How to define monetization

 

 

The monetization criterion is the part of any evaluation model that should set the monetary base line upon which to apply the attribution model. Once you were able to isolate the number of acts of purchase impacted by the project and the influence of the project on each act of purchase, you shall multiply both of them by the defined monetary base value. This is the most robust and credible way to obtain, in real economic terms, the actual profit generated by each one of those acts of purchase.

In most cases, this monetary base value is represented by the gross or operations margin. In those cases where this information is not available, you could also use the marginal contribution of marketing. Another value of reference could be the actual value (in net profit) of a client in one year (not the customer lifetime value) The EBITDA could be used as a last resource as it includes all the efficiencies and inefficiencies of the business tainting whichever result you may obtain.

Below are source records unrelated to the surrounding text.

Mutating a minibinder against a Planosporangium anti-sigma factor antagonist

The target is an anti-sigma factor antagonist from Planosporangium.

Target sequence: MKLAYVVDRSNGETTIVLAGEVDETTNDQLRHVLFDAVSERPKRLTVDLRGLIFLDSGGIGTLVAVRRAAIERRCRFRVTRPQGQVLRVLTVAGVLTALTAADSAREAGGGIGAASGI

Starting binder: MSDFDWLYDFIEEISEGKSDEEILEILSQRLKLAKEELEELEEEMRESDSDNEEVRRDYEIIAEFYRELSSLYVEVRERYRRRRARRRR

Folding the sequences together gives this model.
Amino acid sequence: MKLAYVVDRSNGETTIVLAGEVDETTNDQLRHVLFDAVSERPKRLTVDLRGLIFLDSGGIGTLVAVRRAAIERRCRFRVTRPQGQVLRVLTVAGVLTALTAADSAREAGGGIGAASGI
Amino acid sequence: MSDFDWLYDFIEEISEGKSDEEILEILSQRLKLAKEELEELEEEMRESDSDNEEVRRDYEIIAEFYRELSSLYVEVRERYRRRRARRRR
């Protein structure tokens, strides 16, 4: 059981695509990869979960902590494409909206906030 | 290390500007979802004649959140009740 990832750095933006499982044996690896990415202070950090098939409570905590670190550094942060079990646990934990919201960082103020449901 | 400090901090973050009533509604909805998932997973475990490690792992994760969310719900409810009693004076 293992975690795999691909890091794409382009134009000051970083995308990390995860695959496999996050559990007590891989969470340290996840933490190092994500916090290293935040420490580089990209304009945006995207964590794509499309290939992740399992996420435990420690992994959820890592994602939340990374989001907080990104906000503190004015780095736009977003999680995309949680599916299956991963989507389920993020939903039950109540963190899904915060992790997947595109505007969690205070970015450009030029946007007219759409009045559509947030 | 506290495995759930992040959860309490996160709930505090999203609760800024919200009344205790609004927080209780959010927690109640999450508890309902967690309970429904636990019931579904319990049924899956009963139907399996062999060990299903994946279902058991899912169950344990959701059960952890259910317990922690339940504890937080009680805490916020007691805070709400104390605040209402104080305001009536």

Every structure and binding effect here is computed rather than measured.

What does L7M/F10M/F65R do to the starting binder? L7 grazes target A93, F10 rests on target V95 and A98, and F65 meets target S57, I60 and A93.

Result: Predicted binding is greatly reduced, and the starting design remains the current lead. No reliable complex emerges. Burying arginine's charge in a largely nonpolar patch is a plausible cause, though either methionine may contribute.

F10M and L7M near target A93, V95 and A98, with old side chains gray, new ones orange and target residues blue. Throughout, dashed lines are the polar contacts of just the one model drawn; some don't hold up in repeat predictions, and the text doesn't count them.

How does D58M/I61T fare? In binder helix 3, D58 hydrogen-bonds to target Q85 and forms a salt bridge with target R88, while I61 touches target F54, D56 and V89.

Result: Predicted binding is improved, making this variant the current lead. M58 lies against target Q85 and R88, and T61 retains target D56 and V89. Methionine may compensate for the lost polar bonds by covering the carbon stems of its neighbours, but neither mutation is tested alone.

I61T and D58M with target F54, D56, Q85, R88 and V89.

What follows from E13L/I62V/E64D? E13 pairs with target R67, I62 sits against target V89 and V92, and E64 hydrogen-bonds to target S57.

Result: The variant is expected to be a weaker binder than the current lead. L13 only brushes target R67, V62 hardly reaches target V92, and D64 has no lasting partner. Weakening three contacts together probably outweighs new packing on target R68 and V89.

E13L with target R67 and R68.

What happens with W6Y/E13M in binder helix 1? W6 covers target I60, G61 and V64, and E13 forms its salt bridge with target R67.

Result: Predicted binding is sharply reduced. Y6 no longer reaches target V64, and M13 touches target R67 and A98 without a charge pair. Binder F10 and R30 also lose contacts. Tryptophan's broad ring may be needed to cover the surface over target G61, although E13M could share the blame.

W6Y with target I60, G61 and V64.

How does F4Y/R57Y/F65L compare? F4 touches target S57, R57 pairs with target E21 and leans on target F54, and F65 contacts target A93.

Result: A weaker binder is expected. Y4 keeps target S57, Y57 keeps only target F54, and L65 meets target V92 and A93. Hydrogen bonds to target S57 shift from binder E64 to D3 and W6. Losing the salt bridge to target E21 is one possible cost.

As part of the monetization criteria process, an evaluation model shall also be able to calculate not only the direct costs of any project, but also the fixed costs that behave as direct. In other words: the time spent by all people in the company involved in planning, executing and monitoring the project.

 

 

Collecting data

 

 

Measuring the ROI of marketing and communications projects is not a post-execution analysis. It is rather a diagnosis tool for planning purposes. Hence, the collection of data relevant to the evaluation must be planned, during project planning.

 

 

Execution

 

 

After planning the evaluation, a validation and optimization process should define clear and objective criteria to decide whether to invest or not in each project. Thanks to the planning process, marketers shall be able to validate whether the company will make money or not if objectives are achieved. They will also define the commercial viability of a project and plausible scenarios that should optimize economic outcomes.

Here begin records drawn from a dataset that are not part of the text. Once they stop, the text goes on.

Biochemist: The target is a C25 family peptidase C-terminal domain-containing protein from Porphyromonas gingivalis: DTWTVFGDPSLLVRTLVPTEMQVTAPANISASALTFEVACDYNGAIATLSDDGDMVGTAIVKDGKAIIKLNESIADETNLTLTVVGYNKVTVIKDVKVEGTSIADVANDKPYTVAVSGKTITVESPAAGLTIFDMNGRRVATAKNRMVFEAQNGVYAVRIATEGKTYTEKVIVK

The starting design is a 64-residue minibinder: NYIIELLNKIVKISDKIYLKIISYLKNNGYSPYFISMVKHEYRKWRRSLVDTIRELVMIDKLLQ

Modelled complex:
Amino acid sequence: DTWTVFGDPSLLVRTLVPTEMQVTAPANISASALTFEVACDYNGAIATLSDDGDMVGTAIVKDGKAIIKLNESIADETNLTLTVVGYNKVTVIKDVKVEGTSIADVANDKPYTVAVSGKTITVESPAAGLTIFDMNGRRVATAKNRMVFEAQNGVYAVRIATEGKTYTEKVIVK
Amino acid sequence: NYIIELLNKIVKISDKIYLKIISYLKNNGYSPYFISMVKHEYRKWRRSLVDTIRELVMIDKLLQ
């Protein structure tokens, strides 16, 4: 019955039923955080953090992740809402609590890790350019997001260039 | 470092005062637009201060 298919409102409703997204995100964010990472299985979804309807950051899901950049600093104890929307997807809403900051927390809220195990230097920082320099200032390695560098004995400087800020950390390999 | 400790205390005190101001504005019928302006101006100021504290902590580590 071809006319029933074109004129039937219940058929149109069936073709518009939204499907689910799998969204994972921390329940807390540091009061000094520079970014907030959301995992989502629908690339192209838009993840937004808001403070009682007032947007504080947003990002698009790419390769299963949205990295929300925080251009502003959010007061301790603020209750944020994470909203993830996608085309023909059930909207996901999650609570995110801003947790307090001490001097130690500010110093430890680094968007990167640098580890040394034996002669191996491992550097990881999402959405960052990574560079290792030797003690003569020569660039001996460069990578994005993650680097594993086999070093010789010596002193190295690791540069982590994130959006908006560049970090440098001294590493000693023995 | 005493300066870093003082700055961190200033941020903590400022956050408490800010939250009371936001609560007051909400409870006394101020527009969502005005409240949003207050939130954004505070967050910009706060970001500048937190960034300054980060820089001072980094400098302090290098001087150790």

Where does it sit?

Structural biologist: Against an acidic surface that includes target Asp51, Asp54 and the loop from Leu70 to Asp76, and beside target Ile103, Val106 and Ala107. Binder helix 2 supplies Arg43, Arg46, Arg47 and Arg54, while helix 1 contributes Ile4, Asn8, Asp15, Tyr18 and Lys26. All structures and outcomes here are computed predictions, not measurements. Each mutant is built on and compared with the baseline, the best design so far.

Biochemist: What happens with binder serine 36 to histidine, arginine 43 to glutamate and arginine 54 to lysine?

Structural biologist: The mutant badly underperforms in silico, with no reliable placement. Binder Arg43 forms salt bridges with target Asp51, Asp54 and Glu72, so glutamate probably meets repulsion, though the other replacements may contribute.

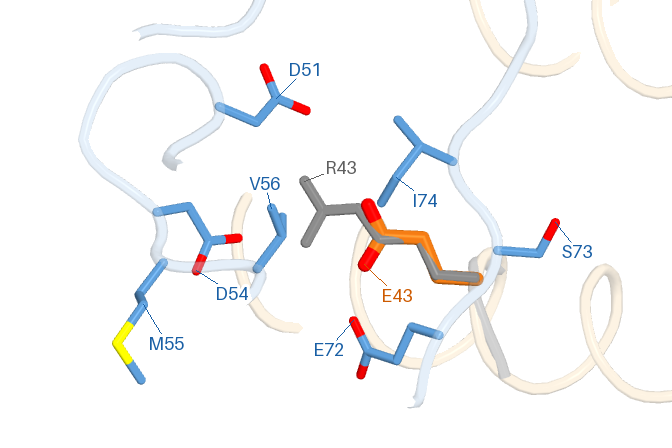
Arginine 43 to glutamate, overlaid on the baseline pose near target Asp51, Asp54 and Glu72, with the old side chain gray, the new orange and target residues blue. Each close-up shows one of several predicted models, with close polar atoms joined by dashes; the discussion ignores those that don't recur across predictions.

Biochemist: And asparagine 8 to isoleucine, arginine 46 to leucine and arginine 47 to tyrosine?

Collecting data, analyzing it and calculating the actual ROI of marketing projects is not the end of the road. Through the data and results achieved and measured, marketers should be able to generate business intelligence that will improve future planning processes. This business intelligence could adopt the form of conversion ratios, historical data, a defined purchasing decision-making pie, etc.

 

 

Reporting

 

 

Reporting ROI and business results should include but not be limited to:

  • A description of the methodological framework and evaluation planning.
  • SWOT analysis integrating marketing and business perspective.
  • A clear vision of the organization’s alignment to ROI Marketing and its degree of capability to conduct an ROI evaluation.
  • Definition of relating factors 9or attribution model) and monetary conversion criteria
  • Data processes (including collection plan) and display.
  • ROI calculation for the project.
  • Profitability analysis
  • Business intelligence generation
  • Conclusions and recommendations for future projects.